Task requirements
Wherever the word "synthase" appears in the entries, copy the whole line.

Input for this task below:

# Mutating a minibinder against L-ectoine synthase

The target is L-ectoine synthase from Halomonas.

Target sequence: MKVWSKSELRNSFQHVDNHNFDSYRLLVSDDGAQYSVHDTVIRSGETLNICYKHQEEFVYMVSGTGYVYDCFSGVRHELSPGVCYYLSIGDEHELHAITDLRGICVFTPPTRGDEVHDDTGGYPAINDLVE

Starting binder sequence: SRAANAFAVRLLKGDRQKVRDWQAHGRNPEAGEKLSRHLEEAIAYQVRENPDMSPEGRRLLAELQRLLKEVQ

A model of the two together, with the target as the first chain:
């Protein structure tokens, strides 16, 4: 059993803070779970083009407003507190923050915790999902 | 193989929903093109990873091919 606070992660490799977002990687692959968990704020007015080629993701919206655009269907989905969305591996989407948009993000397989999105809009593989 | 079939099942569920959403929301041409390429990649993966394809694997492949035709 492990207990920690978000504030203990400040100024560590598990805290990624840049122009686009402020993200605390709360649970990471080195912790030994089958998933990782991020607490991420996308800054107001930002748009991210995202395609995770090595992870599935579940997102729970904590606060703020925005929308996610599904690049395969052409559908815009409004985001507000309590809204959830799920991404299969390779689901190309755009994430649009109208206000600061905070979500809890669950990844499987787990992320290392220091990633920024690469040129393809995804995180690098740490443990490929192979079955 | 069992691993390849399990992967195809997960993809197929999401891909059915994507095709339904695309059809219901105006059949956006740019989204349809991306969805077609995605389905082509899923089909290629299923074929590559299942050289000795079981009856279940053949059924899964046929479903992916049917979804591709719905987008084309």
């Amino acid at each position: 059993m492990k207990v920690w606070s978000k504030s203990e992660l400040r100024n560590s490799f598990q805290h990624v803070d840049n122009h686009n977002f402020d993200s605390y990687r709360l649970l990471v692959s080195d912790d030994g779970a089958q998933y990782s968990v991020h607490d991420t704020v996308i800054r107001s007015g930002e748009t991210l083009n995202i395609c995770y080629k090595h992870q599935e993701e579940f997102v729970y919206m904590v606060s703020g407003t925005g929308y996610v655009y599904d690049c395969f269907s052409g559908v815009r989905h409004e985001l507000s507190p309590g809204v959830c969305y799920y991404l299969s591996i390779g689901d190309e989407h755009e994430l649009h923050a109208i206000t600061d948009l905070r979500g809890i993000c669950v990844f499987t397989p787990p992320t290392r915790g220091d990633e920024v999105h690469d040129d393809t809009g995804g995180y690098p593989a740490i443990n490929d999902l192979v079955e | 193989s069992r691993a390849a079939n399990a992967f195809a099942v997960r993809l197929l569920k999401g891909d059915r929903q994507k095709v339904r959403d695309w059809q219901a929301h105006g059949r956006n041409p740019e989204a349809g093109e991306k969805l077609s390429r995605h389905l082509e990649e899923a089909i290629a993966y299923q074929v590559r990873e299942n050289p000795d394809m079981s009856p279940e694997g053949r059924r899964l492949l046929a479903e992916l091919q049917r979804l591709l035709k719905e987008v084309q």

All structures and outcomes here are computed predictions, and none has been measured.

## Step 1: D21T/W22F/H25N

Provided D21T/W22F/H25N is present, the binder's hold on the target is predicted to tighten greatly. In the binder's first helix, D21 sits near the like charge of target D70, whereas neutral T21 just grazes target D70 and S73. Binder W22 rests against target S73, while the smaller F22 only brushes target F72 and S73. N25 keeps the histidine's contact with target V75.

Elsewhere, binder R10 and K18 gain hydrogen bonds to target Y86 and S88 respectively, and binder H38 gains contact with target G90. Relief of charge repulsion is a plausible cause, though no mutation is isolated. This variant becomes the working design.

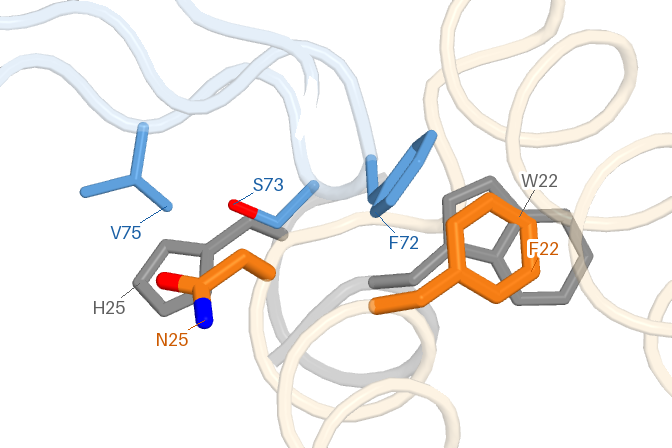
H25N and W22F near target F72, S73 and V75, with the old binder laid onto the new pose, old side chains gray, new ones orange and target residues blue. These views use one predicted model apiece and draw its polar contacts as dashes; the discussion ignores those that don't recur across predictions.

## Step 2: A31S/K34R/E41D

End of Input for this task.

Output below
# Mutating a minibinder against L-ectoine synthase
The target is L-ectoine synthase from Halomonas.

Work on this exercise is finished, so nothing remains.